Which of these statements is most likely to be UNTRUE about a historic church (say, pre-1800)?
There is/was a sounding-board above the pulpit
There are/were no central blocks of pews; the weak may 'go to the wall' to sit or lean, if they cannot continue to stand
There are/were fixed, allocated box-pews for members of the local gentry (e.g. the Lord of the Manor and his family)
A robed choir would sing hymns and anthems in four parts, often accompanied by a pipe organ
The features in Answer 4 only came in at typical parish level in the Victorian period. The sounding-board was to help amplify a (probably long) sermon in the times before loudspeakers.
9 .
Which of the following would you be LEAST likely to find easily if you walked into almost ANY random church, or equivalent?
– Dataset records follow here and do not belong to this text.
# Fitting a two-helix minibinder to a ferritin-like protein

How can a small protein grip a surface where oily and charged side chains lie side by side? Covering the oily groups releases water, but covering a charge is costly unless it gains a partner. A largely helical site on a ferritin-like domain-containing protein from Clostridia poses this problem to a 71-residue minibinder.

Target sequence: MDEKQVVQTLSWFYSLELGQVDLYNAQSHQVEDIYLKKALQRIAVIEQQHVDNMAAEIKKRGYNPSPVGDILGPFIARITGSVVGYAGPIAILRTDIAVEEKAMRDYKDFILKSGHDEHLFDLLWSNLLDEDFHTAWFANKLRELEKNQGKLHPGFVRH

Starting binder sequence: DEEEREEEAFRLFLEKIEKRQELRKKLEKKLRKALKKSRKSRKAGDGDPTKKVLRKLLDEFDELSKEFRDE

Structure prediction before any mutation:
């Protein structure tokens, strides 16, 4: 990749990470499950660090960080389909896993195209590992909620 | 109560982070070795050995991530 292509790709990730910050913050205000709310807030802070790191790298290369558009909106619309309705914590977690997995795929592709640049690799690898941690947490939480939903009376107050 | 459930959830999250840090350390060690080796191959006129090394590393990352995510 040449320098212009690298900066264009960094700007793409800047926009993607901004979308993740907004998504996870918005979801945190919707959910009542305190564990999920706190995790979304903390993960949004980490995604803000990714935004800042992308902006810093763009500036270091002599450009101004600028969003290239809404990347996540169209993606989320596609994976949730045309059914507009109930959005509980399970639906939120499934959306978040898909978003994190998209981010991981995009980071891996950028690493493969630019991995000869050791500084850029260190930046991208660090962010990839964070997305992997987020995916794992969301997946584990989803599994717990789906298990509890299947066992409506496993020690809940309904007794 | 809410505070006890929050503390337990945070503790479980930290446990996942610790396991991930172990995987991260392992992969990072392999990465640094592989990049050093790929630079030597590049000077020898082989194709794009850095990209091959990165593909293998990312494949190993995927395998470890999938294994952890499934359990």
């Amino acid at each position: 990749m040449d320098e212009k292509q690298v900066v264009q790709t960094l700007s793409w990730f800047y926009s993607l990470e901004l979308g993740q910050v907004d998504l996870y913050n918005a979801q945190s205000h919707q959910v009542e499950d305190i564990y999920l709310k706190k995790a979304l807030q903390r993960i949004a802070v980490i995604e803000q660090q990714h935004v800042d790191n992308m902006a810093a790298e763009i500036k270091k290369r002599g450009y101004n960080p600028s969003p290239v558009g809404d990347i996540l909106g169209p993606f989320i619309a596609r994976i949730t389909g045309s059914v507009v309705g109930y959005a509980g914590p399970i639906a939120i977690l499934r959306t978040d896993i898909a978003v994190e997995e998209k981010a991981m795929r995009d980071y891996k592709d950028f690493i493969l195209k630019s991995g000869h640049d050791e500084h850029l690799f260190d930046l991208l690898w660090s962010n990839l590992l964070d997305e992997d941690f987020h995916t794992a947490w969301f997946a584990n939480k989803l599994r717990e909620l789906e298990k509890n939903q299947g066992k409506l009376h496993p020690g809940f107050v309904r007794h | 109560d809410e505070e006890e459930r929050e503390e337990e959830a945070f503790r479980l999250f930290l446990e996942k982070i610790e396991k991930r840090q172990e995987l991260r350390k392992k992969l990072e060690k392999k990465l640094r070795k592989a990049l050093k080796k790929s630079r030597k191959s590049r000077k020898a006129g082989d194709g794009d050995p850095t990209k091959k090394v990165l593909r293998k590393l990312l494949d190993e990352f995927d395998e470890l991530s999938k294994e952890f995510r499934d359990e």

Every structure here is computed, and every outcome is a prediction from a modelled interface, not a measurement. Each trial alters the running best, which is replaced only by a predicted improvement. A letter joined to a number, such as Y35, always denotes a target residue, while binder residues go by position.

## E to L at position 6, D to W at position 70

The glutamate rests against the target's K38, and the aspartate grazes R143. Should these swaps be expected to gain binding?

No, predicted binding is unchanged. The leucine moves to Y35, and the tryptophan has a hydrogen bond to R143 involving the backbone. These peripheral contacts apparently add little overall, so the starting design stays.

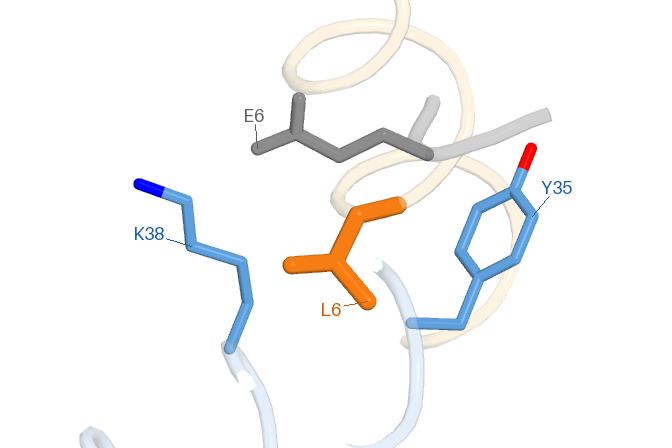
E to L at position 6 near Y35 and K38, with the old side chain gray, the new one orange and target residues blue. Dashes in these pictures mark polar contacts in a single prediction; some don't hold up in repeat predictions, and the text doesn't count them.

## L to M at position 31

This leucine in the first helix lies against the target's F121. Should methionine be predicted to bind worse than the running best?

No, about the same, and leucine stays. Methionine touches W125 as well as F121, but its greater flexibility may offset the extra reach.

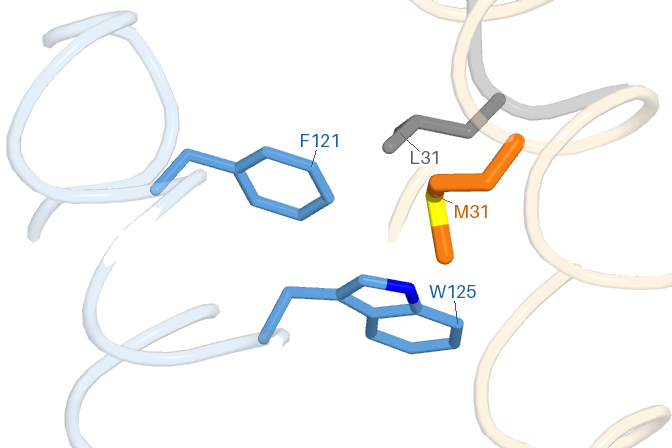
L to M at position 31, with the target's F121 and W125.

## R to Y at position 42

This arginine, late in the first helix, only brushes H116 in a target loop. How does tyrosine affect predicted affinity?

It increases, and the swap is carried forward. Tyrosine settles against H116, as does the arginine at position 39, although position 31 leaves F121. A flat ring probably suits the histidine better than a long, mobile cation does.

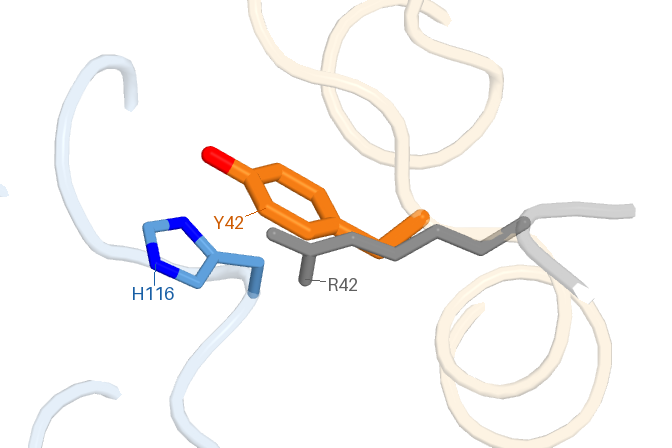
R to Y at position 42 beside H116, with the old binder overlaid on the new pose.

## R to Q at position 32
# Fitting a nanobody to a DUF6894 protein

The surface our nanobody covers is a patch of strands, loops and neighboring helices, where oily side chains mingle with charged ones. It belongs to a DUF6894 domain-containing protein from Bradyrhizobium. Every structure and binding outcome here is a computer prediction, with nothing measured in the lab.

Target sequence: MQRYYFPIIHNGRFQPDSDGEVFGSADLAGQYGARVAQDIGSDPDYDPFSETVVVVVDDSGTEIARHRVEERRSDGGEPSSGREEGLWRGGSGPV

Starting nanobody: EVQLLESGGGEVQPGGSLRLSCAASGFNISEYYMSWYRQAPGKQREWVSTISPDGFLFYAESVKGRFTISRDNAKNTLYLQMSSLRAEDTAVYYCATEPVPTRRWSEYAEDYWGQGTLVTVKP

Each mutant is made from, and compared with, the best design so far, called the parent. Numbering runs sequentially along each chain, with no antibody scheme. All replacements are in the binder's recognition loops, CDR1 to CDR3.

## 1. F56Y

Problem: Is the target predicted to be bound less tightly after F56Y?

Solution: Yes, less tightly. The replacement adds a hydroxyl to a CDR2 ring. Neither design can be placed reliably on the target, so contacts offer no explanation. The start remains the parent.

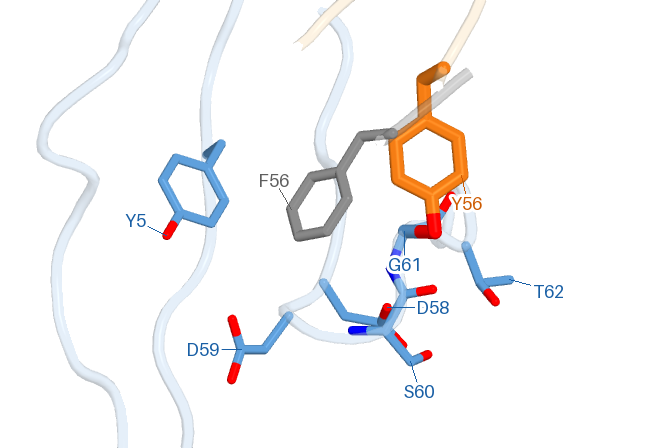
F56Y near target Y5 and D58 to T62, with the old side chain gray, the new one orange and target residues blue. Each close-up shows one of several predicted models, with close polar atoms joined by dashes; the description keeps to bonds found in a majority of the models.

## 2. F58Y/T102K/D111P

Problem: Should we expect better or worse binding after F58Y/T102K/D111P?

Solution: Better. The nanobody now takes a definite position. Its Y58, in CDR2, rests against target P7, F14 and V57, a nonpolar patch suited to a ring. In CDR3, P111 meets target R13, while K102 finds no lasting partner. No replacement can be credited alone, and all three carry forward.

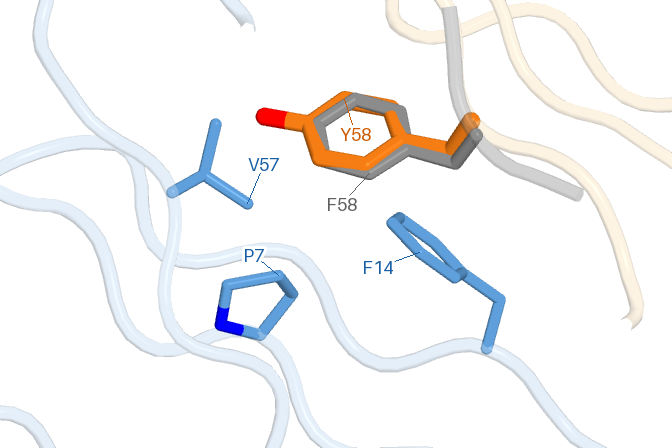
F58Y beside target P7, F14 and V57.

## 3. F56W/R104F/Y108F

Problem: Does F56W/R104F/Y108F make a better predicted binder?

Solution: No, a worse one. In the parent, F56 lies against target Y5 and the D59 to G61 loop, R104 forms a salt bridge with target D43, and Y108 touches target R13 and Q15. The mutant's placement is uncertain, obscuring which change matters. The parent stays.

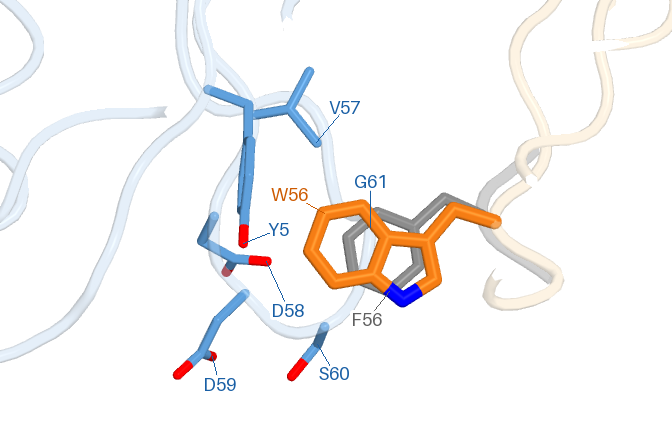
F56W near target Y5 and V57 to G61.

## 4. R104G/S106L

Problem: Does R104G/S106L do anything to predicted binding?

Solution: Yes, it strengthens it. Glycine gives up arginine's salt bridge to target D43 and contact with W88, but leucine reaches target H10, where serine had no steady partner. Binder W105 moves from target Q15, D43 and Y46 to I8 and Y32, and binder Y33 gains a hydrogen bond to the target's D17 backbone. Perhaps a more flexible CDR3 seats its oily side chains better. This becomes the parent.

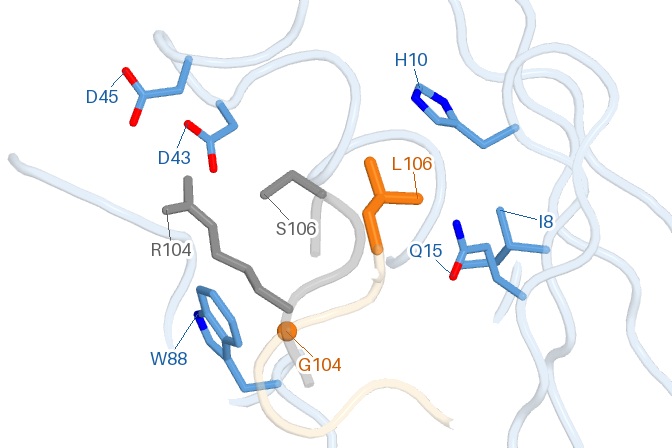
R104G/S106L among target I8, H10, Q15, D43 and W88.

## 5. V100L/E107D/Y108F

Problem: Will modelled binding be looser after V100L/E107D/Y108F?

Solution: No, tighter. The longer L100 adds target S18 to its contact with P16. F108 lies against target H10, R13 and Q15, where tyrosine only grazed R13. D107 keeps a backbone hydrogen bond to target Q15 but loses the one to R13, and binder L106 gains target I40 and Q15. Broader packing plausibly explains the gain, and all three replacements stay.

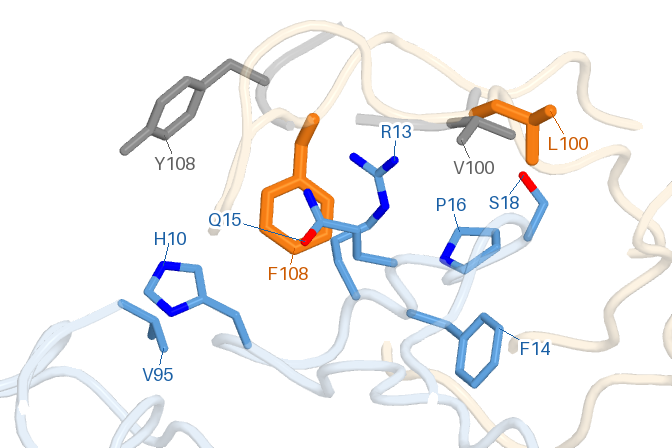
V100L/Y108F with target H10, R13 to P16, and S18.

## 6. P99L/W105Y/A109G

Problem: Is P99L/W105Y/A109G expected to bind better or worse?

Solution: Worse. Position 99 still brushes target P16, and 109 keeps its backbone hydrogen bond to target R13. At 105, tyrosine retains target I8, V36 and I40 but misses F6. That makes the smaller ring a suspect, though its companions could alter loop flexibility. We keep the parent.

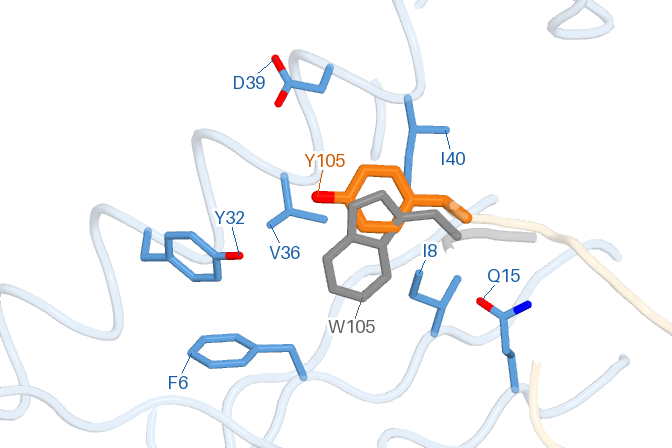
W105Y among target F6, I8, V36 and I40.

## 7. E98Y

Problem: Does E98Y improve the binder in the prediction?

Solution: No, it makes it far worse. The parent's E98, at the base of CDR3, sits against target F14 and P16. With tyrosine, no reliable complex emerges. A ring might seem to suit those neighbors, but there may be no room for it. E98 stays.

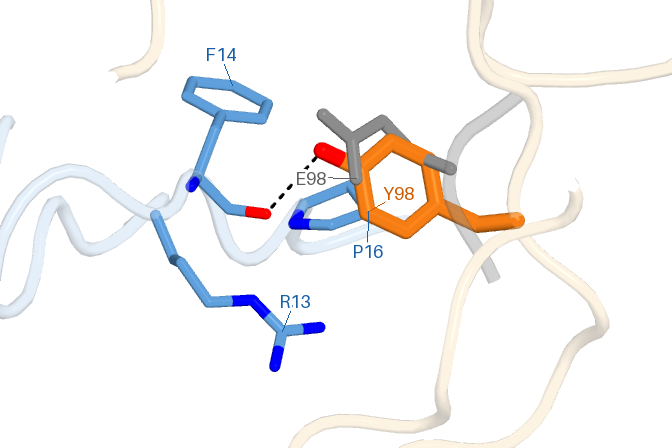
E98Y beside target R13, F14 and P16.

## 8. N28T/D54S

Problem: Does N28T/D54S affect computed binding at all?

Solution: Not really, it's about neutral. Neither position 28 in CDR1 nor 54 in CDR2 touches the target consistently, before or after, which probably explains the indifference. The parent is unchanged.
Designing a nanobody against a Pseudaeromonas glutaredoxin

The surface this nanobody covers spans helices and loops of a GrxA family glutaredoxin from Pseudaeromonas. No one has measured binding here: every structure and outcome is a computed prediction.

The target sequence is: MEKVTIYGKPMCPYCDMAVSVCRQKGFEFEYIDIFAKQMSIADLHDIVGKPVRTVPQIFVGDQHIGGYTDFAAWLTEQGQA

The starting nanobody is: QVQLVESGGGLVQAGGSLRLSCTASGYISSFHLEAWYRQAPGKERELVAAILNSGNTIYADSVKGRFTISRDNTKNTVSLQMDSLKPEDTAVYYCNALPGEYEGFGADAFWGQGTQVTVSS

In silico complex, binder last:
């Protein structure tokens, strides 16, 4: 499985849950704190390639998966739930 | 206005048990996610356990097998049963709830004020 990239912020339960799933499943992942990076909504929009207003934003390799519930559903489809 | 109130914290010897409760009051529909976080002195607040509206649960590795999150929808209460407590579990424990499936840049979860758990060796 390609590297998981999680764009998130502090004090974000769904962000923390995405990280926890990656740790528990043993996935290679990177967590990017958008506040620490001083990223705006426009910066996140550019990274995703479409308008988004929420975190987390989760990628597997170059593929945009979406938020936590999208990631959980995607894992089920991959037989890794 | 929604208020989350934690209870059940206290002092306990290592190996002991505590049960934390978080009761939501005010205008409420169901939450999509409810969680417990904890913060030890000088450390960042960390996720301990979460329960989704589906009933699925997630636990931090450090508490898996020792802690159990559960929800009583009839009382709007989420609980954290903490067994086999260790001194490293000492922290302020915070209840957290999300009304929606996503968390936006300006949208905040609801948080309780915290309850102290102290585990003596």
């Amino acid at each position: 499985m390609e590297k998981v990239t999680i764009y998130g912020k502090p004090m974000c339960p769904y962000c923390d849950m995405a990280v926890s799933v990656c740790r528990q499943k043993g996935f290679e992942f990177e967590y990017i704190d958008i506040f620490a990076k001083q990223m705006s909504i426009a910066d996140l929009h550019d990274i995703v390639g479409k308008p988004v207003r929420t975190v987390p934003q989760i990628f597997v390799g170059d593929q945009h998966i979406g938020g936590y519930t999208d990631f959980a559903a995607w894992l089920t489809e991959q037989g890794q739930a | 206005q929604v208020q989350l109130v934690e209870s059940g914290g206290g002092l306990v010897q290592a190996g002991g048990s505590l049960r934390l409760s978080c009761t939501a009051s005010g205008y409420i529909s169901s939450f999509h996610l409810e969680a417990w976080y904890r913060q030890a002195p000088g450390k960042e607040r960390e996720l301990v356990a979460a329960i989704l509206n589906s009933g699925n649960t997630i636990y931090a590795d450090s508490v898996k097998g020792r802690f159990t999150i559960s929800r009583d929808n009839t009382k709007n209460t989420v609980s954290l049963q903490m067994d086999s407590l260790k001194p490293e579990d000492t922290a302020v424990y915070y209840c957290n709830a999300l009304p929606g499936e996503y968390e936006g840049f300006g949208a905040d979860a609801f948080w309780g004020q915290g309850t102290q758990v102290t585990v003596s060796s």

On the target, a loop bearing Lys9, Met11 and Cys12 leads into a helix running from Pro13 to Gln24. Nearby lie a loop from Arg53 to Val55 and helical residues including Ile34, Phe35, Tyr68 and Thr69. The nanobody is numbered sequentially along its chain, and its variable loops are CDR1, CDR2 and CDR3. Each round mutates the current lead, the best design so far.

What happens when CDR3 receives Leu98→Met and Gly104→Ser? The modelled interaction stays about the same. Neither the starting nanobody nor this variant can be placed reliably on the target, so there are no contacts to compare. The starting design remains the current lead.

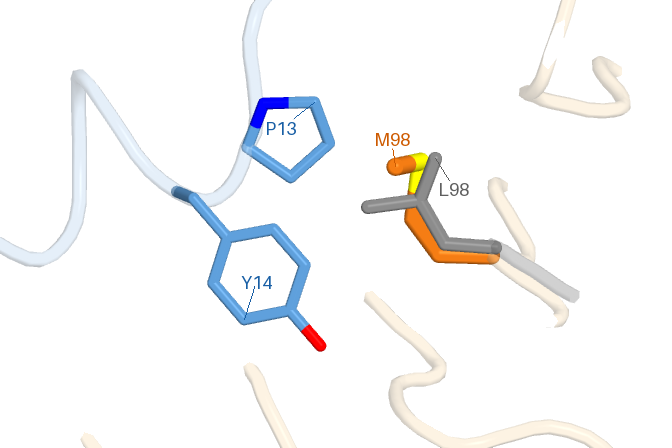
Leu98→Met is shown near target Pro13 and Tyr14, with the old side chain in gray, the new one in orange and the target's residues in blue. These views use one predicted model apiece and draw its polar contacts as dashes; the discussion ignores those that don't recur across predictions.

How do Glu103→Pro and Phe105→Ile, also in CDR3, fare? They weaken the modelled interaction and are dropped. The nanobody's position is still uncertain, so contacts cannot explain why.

A lectern or reading-desk with a Bible on it
An altar, probably dressed with a plain white cloth on top and possibly at least one pair of candles
A font or, possibly, a baptistry
Hymnbooks
Not all churches have congregational singing, and increasing numbers of those which do now prefer to project song words onto a screen. These can be updated more easily than fixed (and sometimes grubby) hymnals; this also frees up storage space. And the congregants are likely to sing better if they are looking upwards instead of mumbling down into their chest or lap!
10 .
Which of the following is often used during worship in many branches of the church?
Gold
Incense
Myrrh
Sheep-wool
All fine Biblical substances, but incense (to fragrance the air) has a long and honourable history. On a merely practical level it apparently repels woodworm (useful in churches full of wooden seating and other fitments) although it may trouble people with respiratory allergies (eg hay-fever-prone singers and asthmatic prayer leaders), and when the gum recondenses it can bung-up the delicate wind valves in pipe-organs (like sticky eyes on waking).